There is a variety of debate and discussion about different dosing strategies regarding PCA such as how much of a loading dose to administer, which medications to use, the amount of drug in the demand dose, the duration of lockout interval, whether to add a continuous background infusion, and what one and four-hour maximums should be. It is best to review the specific literature on PCA dosing strategies for the pain condition you are attempting to treat with PCA.
Common side effects and complications of PCA relate to the inherent mechanism of the procedure and the medications involved. Complications of PCA pumps include “run-away” pumps, failure to use anti-reflux valves, incorrect syringe placement, PCA by proxy, and machine tampering.
Runaway pumps are a result of a mechanical error in which a pump malfunctions and delivers doses at incorrect intervals and amounts. This error can lead to a potentially fatal overdose. While this type of mechanical failure is rare, is it still essential to be aware that this type of complication exists, and patients require periodic monitoring for overdose symptoms.
Anti-reflux valves prevent the opioid medication from flowing up into the intravenous fluid infusion line instead of the intended line that goes towards the patient. Failure to use an anti-reflux valve can result in refluxed medication into the fluid infusion line. This medication could then all be delivered to the patient at once if the intravenous line is flushed, resulting in an overdose.
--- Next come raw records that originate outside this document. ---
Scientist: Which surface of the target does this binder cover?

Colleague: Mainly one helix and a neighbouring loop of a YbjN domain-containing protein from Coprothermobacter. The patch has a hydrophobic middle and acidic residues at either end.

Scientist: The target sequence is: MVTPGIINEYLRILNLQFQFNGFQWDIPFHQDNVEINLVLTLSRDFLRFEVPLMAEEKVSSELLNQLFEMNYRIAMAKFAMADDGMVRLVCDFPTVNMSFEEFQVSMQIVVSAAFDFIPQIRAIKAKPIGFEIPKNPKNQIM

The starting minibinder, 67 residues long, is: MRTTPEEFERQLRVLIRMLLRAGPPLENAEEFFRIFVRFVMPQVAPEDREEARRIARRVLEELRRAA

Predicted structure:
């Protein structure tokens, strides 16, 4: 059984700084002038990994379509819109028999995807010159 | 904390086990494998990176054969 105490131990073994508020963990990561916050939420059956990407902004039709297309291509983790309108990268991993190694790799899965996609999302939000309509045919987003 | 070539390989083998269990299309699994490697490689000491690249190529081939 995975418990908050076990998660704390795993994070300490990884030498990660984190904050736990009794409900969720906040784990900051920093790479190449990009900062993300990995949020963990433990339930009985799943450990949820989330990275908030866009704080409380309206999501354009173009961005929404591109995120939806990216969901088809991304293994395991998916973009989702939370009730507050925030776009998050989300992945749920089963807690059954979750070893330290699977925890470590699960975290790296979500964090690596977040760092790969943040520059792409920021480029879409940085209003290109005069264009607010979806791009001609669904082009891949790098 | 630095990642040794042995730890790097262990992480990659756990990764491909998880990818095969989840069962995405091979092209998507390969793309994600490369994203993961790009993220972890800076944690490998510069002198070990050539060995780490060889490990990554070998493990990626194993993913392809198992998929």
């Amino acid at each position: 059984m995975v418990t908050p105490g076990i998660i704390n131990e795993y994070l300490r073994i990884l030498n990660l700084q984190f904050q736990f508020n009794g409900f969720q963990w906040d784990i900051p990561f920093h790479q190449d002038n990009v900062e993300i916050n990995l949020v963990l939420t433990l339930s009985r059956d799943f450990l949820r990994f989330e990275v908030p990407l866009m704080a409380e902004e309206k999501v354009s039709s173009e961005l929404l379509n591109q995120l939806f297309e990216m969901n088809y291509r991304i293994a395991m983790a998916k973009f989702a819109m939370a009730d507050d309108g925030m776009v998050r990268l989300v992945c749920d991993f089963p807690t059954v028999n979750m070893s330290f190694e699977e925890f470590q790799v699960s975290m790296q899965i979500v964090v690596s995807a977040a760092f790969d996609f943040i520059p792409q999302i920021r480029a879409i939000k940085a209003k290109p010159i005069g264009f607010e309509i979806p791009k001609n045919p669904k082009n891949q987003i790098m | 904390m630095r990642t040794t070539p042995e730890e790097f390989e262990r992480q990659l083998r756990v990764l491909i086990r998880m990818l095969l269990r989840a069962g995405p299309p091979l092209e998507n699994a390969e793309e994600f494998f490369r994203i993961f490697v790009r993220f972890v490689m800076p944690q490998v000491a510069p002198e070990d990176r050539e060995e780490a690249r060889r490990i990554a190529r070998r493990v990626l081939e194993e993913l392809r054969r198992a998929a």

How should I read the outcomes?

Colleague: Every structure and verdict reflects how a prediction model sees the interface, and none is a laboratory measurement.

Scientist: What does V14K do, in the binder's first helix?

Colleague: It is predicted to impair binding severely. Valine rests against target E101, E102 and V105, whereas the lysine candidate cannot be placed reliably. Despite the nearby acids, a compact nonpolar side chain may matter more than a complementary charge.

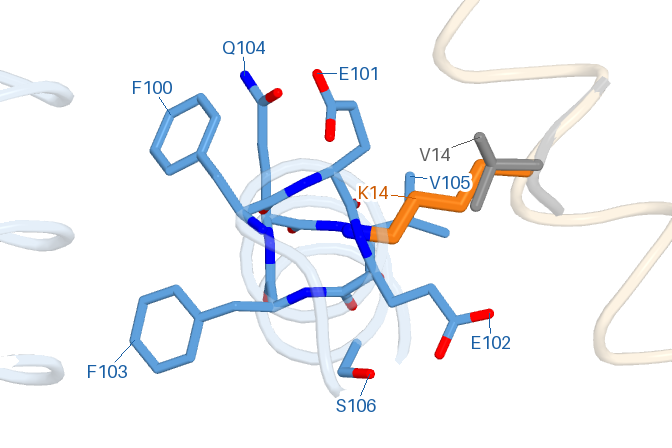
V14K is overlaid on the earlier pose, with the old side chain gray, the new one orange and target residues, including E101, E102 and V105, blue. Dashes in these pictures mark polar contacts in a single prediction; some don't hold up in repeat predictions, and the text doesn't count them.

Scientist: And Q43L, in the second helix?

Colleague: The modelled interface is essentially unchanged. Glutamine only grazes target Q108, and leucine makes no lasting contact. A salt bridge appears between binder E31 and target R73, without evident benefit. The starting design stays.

If the syringe containing the medication is damaged or incorrectly placed into the PCA machine, it could potentially empty by gravity and administer the entire syringe of medication to the patient at once. To prevent this from happening, lines should be cross-clamped when changing the syringe, and machines should be kept level to or below the intravenous catheter in the patient. Some devices are even equipped with anti-siphon valves to prevent this complication.
PCA by proxy is when someone besides the patient is pressing the button to administer a dose because they believe the patient is in pain and needs it. This phenomenon has been documented to lead to respiratory depression. Patients, family members, visitors, and health care providers need to understand the dangers of someone besides the patient pressing the button before PCA treatment modalities can commence.
To prevent tampering with PCA pumps, access to the medication and programming portion of the pump should only be permitted by a health care provider who has a key or code to the pump. Therefore, any tampering that occurs to the machine or medication will be evident. Devices should be routinely checked to make sure there has been no compromise to their locking mechanisms.
Complications of epidural and indwelling nerve catheter PCA include infection, catheter dislodgement, medication leakage, skin irritation, allergic reaction, and short and long term nerve damage. They can also include complications resulting from incorrect placement of the catheter such as intravascular, intrapleural, intraneural, and intrathecal placement.
Side effects of PCA administration can be related to the medications or the delivery device used and include nausea and vomiting, constipation, urinary retention, pruritus, respiratory depression, and local anesthetic toxicity.
The use of PCA has been proven to be more effective at pain control than non-patient controlled opioid injections and results in higher patient satisfaction. PCA has also been found to be preferred by nurses because it allows for a reduction in their workload. PCA will enable patients to be in more control over their pain and helps them shift toward a more internal locus of control over their care.
PCA has been found to be less cost-effective than traditional dosing and does not affect the average length of hospital stay. When comparing PCA to traditional dosing, it was documented to result in higher opioid consumption, but those same studies also found no significant difference between opioid-related side effects, potentially indicating that the amount of opioid consumption is irrelevant.
PCA can be an effective way to control acute, chronic, postoperative, and labor pain. However, it requires a competent interprofessional healthcare team consisting of a physician, pharmacist, nurse, and patient. It is essential to educate healthcare team members about the variety of routes, medications, dosing regimens, complications, pre-procedure, and post-procedure assessments, side effects, and expected outcomes involved. The pharmacist should double-check the dose and ensure that the delivery rate is safe. The nurses should double-check the order and ensure that the correct amount of drug is delivered. The team can inspect the records kept by the device and see if dosing has been optimal for patient pain control. While PCA can reduce the direct involvement of a physician and nurse in pain control, a supervisory role is still necessary to monitor the proper function and effectiveness of the PCA treatment along with the avoidance of undesired outcomes. The entire interprofessional team must communicate with each other to achieve optimal pain control results and avoid poor outcomes. [Level 5]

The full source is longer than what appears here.